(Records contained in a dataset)
▬▬▬▬▬▬
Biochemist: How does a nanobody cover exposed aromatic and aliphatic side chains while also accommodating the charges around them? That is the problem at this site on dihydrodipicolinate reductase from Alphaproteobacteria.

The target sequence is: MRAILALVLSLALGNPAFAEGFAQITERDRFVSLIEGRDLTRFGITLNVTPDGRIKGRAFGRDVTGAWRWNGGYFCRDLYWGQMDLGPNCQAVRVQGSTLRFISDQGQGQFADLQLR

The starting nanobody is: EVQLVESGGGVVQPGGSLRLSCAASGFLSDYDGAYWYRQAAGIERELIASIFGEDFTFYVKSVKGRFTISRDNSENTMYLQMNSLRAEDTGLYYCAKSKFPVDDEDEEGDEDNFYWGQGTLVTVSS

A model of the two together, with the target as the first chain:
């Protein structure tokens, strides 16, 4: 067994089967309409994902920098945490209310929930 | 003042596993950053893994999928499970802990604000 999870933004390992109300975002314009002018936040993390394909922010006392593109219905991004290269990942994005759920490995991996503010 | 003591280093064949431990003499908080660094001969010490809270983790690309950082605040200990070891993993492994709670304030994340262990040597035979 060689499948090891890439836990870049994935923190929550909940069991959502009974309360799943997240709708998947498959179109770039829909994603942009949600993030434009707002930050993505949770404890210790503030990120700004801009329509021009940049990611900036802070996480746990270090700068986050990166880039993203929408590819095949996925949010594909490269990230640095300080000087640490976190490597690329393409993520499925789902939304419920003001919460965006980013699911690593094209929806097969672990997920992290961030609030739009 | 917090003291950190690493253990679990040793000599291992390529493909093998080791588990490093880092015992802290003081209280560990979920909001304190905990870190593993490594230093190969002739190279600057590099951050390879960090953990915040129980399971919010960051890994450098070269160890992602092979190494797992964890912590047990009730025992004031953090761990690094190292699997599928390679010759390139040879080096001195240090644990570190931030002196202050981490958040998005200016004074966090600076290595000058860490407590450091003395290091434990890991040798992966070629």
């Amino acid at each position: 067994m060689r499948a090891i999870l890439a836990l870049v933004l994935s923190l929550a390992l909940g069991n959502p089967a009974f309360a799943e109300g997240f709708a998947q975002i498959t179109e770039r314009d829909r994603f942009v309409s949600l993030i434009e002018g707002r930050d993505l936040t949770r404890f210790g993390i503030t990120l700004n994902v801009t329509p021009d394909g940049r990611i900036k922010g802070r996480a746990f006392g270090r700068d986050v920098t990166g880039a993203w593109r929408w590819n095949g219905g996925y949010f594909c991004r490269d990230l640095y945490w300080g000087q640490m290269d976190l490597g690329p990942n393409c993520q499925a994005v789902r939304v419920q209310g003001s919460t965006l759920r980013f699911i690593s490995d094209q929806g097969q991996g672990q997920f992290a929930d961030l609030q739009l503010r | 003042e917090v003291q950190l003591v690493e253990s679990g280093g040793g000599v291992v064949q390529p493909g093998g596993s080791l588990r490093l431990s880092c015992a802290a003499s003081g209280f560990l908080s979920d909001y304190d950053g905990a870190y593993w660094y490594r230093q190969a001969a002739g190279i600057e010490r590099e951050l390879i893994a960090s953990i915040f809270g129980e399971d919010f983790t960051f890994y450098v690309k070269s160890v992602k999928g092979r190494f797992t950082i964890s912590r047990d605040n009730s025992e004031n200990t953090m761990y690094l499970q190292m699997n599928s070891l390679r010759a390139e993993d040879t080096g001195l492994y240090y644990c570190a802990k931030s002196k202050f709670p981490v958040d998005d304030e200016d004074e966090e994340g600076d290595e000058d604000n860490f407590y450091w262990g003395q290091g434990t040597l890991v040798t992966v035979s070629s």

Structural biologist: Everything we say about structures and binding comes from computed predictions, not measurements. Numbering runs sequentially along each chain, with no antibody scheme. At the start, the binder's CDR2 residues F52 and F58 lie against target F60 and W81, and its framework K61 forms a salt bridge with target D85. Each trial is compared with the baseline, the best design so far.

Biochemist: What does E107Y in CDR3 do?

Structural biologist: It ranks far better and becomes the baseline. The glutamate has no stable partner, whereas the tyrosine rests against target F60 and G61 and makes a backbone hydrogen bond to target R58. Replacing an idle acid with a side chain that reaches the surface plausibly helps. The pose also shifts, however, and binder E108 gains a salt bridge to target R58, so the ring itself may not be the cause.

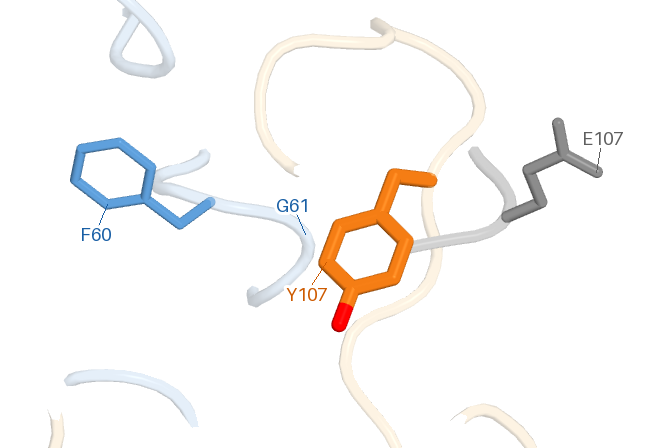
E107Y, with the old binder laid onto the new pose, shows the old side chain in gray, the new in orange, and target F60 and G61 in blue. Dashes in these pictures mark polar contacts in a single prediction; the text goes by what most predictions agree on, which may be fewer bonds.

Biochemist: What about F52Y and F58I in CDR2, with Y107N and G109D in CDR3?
▬▬▬▬▬▬
→ Aim of the task: With the pictures dropped, write out all of the entries word for word.

→ Exercise answer:
Biochemist: How does a nanobody cover exposed aromatic and aliphatic side chains while also accommodating the charges around them? That is the problem at this site on dihydrodipicolinate reductase from Alphaproteobacteria.

The target sequence is: MRAILALVLSLALGNPAFAEGFAQITERDRFVSLIEGRDLTRFGITLNVTPDGRIKGRAFGRDVTGAWRWNGGYFCRDLYWGQMDLGPNCQAVRVQGSTLRFISDQGQGQFADLQLR

The starting nanobody is: EVQLVESGGGVVQPGGSLRLSCAASGFLSDYDGAYWYRQAAGIERELIASIFGEDFTFYVKSVKGRFTISRDNSENTMYLQMNSLRAEDTGLYYCAKSKFPVDDEDEEGDEDNFYWGQGTLVTVSS

A model of the two together, with the target as the first chain:
């Protein structure tokens, strides 16, 4: 067994089967309409994902920098945490209310929930 | 003042596993950053893994999928499970802990604000 999870933004390992109300975002314009002018936040993390394909922010006392593109219905991004290269990942994005759920490995991996503010 | 003591280093064949431990003499908080660094001969010490809270983790690309950082605040200990070891993993492994709670304030994340262990040597035979 060689499948090891890439836990870049994935923190929550909940069991959502009974309360799943997240709708998947498959179109770039829909994603942009949600993030434009707002930050993505949770404890210790503030990120700004801009329509021009940049990611900036802070996480746990270090700068986050990166880039993203929408590819095949996925949010594909490269990230640095300080000087640490976190490597690329393409993520499925789902939304419920003001919460965006980013699911690593094209929806097969672990997920992290961030609030739009 | 917090003291950190690493253990679990040793000599291992390529493909093998080791588990490093880092015992802290003081209280560990979920909001304190905990870190593993490594230093190969002739190279600057590099951050390879960090953990915040129980399971919010960051890994450098070269160890992602092979190494797992964890912590047990009730025992004031953090761990690094190292699997599928390679010759390139040879080096001195240090644990570190931030002196202050981490958040998005200016004074966090600076290595000058860490407590450091003395290091434990890991040798992966070629």
């Amino acid at each position: 067994m060689r499948a090891i999870l890439a836990l870049v933004l994935s923190l929550a390992l909940g069991n959502p089967a009974f309360a799943e109300g997240f709708a998947q975002i498959t179109e770039r314009d829909r994603f942009v309409s949600l993030i434009e002018g707002r930050d993505l936040t949770r404890f210790g993390i503030t990120l700004n994902v801009t329509p021009d394909g940049r990611i900036k922010g802070r996480a746990f006392g270090r700068d986050v920098t990166g880039a993203w593109r929408w590819n095949g219905g996925y949010f594909c991004r490269d990230l640095y945490w300080g000087q640490m290269d976190l490597g690329p990942n393409c993520q499925a994005v789902r939304v419920q209310g003001s919460t965006l759920r980013f699911i690593s490995d094209q929806g097969q991996g672990q997920f992290a929930d961030l609030q739009l503010r | 003042e917090v003291q950190l003591v690493e253990s679990g280093g040793g000599v291992v064949q390529p493909g093998g596993s080791l588990r490093l431990s880092c015992a802290a003499s003081g209280f560990l908080s979920d909001y304190d950053g905990a870190y593993w660094y490594r230093q190969a001969a002739g190279i600057e010490r590099e951050l390879i893994a960090s953990i915040f809270g129980e399971d919010f983790t960051f890994y450098v690309k070269s160890v992602k999928g092979r190494f797992t950082i964890s912590r047990d605040n009730s025992e004031n200990t953090m761990y690094l499970q190292m699997n599928s070891l390679r010759a390139e993993d040879t080096g001195l492994y240090y644990c570190a802990k931030s002196k202050f709670p981490v958040d998005d304030e200016d004074e966090e994340g600076d290595e000058d604000n860490f407590y450091w262990g003395q290091g434990t040597l890991v040798t992966v035979s070629s």

Structural biologist: Everything we say about structures and binding comes from computed predictions, not measurements. Numbering runs sequentially along each chain, with no antibody scheme. At the start, the binder's CDR2 residues F52 and F58 lie against target F60 and W81, and its framework K61 forms a salt bridge with target D85. Each trial is compared with the baseline, the best design so far.

Biochemist: What does E107Y in CDR3 do?

Structural biologist: It ranks far better and becomes the baseline. The glutamate has no stable partner, whereas the tyrosine rests against target F60 and G61 and makes a backbone hydrogen bond to target R58. Replacing an idle acid with a side chain that reaches the surface plausibly helps. The pose also shifts, however, and binder E108 gains a salt bridge to target R58, so the ring itself may not be the cause.

E107Y, with the old binder laid onto the new pose, shows the old side chain in gray, the new in orange, and target F60 and G61 in blue. Dashes in these pictures mark polar contacts in a single prediction; the text goes by what most predictions agree on, which may be fewer bonds.

Biochemist: What about F52Y and F58I in CDR2, with Y107N and G109D in CDR3?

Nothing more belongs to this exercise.